:: TASK PROMPT ::
In the entries, find all lines that hold the word "complex" and copy them.

━━━━━━━━━━━━━━━━

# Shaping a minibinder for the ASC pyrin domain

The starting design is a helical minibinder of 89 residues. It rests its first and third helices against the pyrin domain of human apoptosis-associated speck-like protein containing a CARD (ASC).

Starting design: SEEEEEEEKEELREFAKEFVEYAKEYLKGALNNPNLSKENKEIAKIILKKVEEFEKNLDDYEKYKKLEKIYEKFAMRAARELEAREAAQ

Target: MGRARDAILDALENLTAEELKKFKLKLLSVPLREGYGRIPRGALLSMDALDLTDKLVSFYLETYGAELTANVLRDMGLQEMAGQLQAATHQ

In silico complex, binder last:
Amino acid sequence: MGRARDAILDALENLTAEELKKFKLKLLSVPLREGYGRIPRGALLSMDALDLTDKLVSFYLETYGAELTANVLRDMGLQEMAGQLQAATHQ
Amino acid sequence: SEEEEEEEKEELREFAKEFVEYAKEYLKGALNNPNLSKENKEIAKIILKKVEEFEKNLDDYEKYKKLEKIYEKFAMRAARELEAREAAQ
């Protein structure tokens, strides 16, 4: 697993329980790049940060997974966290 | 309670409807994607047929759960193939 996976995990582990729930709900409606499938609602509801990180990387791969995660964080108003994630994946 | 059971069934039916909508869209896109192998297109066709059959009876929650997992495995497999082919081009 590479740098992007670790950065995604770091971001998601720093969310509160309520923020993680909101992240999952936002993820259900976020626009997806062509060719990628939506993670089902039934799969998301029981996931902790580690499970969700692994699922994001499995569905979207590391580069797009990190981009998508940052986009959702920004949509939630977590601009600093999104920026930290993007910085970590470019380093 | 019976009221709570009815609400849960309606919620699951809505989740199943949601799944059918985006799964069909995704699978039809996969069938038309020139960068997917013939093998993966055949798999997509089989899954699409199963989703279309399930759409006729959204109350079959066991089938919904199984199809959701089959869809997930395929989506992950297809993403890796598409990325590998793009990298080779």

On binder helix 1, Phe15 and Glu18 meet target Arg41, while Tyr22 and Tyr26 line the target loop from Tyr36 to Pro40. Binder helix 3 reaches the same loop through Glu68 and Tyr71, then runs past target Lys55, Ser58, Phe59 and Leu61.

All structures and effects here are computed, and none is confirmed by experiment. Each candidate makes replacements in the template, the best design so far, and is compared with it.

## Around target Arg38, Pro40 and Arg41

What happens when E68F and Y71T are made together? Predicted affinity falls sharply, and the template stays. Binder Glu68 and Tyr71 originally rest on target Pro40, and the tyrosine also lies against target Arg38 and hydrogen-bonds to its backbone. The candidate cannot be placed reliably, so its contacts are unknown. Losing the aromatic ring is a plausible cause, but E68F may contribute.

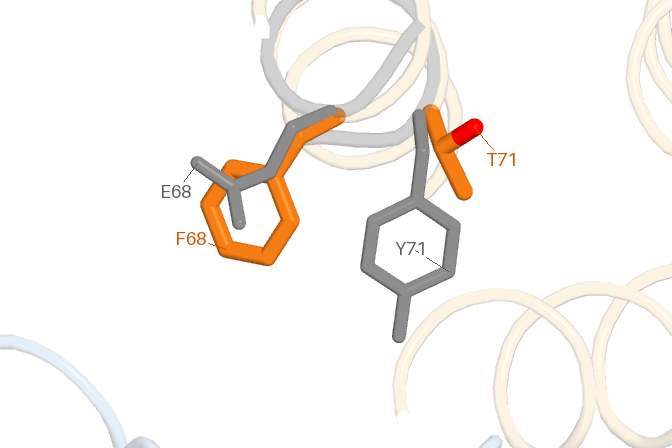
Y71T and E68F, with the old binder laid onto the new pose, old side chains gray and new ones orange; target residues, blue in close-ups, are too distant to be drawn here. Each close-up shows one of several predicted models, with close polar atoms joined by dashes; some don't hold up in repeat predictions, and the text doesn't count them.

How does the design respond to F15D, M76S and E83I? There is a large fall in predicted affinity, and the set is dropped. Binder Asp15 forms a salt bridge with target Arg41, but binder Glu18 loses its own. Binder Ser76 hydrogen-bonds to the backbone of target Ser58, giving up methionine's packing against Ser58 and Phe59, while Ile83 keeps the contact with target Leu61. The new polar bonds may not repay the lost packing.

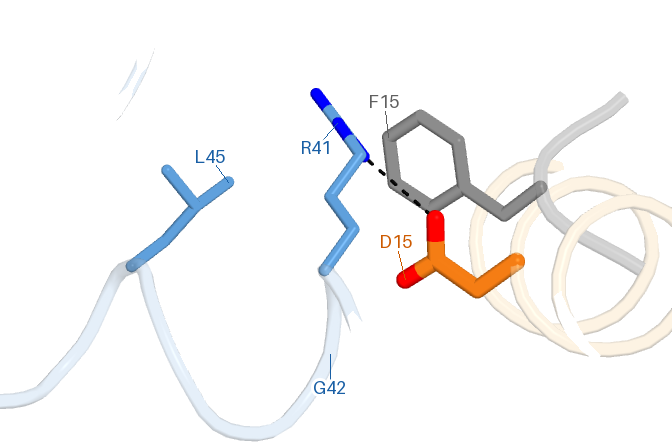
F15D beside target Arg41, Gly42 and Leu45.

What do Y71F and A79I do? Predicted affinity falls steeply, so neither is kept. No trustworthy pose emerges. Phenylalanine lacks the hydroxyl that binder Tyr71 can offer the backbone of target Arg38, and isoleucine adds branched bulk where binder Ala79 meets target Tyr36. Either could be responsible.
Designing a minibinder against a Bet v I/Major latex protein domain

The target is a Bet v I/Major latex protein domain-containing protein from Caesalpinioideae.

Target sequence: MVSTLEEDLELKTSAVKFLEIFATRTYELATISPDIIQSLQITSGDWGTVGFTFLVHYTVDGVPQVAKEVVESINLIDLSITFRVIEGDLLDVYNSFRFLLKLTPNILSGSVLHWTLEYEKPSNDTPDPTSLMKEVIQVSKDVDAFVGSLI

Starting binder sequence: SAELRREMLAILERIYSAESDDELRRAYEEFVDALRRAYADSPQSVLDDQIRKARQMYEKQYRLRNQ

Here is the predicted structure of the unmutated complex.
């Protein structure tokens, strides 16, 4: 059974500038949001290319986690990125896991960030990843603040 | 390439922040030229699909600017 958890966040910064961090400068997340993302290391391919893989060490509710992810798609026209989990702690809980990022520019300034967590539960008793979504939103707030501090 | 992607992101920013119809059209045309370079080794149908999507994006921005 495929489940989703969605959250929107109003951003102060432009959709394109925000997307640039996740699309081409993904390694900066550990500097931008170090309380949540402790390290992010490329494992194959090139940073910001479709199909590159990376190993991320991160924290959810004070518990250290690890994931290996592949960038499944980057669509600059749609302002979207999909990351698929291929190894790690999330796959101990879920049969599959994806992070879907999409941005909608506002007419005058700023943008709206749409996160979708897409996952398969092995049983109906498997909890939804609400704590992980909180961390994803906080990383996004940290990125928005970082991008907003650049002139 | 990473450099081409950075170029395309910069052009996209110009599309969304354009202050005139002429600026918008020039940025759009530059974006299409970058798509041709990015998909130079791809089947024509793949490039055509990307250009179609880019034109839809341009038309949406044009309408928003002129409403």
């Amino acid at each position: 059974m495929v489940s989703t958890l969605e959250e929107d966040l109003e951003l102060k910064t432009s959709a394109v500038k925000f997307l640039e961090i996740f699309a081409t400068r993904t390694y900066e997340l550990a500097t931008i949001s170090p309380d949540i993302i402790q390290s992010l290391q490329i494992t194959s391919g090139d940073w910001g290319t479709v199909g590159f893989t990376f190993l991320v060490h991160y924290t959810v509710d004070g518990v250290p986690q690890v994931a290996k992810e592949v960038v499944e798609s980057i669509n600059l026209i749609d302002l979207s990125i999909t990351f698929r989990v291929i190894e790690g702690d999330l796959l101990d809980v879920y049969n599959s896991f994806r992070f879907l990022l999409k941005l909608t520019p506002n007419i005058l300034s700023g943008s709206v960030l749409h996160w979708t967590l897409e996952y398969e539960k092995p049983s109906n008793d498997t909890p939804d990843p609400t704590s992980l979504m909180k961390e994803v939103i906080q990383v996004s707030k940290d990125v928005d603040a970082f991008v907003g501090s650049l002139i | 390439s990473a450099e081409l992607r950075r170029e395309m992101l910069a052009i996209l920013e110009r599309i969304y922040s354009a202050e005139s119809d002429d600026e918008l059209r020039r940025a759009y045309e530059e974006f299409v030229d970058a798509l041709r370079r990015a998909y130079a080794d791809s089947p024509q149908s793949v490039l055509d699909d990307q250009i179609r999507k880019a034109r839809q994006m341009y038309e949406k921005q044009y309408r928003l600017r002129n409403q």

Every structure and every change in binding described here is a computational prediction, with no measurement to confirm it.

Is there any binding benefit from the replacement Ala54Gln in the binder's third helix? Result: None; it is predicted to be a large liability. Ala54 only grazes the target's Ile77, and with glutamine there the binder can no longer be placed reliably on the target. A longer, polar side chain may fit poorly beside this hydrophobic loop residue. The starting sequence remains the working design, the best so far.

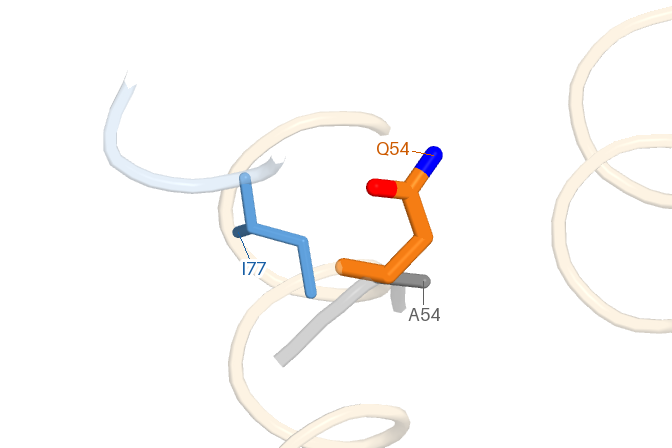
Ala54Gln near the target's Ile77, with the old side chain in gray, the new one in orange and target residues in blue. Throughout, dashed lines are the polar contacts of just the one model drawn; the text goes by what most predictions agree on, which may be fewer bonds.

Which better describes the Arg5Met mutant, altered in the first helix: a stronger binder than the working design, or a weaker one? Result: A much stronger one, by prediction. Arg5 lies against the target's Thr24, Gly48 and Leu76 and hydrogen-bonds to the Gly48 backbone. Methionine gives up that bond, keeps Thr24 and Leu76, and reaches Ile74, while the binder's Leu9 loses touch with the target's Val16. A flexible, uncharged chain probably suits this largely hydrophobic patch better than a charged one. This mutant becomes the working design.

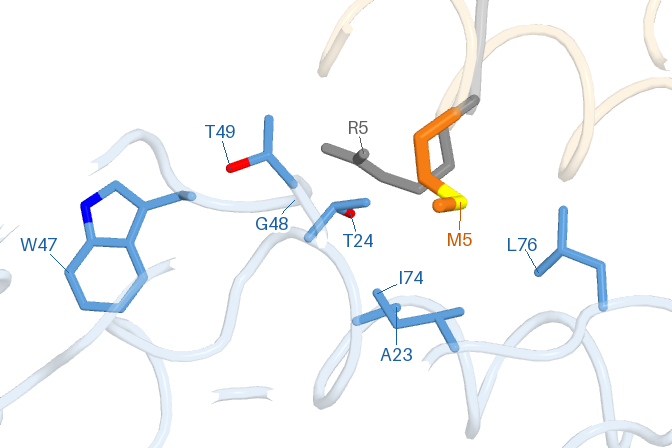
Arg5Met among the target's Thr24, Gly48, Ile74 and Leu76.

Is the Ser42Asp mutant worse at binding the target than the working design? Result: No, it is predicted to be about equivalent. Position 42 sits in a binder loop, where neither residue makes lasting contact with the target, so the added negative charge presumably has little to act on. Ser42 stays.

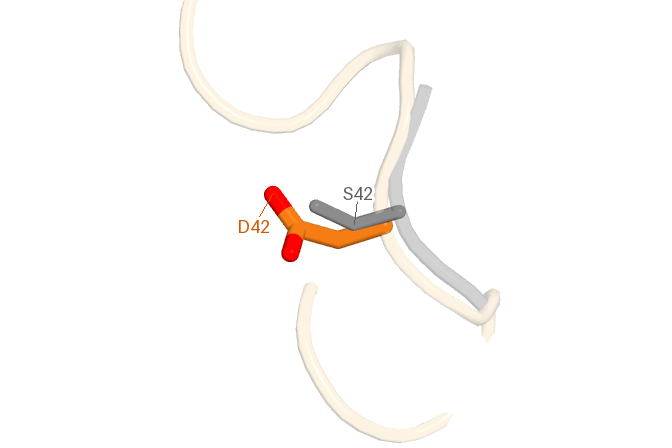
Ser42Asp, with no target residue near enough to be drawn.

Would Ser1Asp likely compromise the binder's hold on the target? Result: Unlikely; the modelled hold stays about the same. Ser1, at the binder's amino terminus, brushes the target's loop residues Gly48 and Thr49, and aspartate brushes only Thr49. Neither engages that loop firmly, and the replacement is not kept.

━━━━━━━━━━━━━━━━

:: WRITTEN SOLUTION ::
In silico complex, binder last:
Here is the predicted structure of the unmutated complex.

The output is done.